Ich will aber auch sagen: Wir müssen gerade in den Städten eine Menge tun. Im Rahmen des Klimawandels wird es auch zu Veränderungen in den Städten kommen. Das bedeutet Temperaturerhöhungen; das Gefühl des Sich-Wohlfühlens wird sich verändern. Wir brauchen mehr blaue und grüne Städte. Da müssen wir also etwas machen.
Bund und Länder haben zusätzlich zu den bisherigen Programmen der Städtebauförderung das neue Programm „Zukunft Stadtgrün“ ins Leben gerufen, an dem sich das Umweltministerium beteiligt. Denn natürlich ist es wichtig, etwas auf dem Land zu tun, aber es ist auch wichtig, Maßnahmen in den Städten zu ergreifen.
Der zweite Punkt betrifft die Frage, welchen Beitrag die Landwirtschaft leisten kann. Ich werde nicht müde, es immer wieder zu betonen: Die Landwirtschaft ist dabei ein ganz wesentlicher Partner.
Heute Morgen ist auch mehrfach gesagt worden: Wir müssen dafür sorgen, dass die Leistungen, die die Landwirtschaft erbringt, die einen Mehrwert für Umwelt-, Natur- und Artenschutz haben, auch honoriert werden. Wir dürfen nicht den aktuellen Weg weitergehen, sozusagen entgangene Einnahmen auszugleichen, sondern wir müssen dafür sorgen, dass diese Dienstleistung einen entscheidenden Beitrag zur Existenzsicherung der Landwirtschaft leistet. Dann, glaube ich, schaffen wir auch mehr Akzeptanz, und davon würden alle Seiten profitieren - wir als Gesellschaft übrigens auch. Denn wir würden das Geld gut investieren und mehr für Artenvielfalt machen können.

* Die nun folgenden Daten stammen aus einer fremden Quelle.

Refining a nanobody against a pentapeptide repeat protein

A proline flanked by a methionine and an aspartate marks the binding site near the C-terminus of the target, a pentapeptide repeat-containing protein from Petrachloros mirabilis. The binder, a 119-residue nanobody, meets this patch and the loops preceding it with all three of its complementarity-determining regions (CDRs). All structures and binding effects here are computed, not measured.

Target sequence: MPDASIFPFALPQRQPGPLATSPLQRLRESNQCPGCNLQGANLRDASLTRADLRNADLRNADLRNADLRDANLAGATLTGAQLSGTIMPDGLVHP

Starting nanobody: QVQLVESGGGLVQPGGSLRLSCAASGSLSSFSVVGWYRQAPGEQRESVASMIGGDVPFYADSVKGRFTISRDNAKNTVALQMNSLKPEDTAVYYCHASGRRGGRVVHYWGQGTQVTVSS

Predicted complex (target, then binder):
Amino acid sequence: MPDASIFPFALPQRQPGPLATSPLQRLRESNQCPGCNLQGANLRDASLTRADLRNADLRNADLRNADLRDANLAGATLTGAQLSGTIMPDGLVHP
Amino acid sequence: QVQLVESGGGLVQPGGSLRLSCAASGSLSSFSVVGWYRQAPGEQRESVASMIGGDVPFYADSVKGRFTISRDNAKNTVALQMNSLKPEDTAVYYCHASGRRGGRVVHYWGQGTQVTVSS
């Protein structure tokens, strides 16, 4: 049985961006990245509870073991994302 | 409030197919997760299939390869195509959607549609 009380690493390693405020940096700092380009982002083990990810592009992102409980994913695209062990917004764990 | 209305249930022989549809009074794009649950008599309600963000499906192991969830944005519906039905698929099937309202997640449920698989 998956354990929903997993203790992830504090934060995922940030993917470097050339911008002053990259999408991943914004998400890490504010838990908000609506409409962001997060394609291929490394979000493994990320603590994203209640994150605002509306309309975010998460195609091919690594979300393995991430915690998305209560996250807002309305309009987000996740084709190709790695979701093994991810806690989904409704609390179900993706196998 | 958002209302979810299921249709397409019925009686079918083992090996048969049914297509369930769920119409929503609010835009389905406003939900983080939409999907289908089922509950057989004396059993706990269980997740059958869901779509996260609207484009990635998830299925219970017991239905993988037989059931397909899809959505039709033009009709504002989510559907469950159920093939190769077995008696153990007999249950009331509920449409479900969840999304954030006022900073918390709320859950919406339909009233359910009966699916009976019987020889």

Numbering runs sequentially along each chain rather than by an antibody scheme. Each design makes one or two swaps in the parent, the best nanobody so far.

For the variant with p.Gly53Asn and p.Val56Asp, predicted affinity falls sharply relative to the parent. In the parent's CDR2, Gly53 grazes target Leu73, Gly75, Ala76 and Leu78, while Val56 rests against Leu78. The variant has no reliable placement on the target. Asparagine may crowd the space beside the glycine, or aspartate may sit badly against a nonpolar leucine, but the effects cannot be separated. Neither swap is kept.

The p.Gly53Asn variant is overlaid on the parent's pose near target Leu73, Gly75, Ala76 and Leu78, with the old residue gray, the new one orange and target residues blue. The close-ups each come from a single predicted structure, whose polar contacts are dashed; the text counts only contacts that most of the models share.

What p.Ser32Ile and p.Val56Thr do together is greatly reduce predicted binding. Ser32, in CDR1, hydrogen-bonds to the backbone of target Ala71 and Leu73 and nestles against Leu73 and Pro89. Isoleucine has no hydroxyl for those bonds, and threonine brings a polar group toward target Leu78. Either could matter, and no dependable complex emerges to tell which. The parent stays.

Ich bin froh, dass dieser Antrag ins Parlament eingebracht wurde. Ich denke, das wird auch eine sehr interessante Diskussion im Ausschuss, an der sich unser Haus natürlich intensiv beteiligen wird.
Ich freue mich, wenn wir durch diese Diskussion dafür sorgen, dass die Sensibilität für das Thema in der Bevölkerung weiter gestärkt wird. Mir wäre es lieber - bevor wir darüber diskutieren, Gärten zu kontrollieren -, wenn jemand selbst auf die Idee kommt, dass bunte Natur und Wildkraut nicht beseitigt und durch gemulchten Rasen oder Schotter ersetzt werden müssen. Das wäre ein Signal, wenn die Leute das freiwillig machen.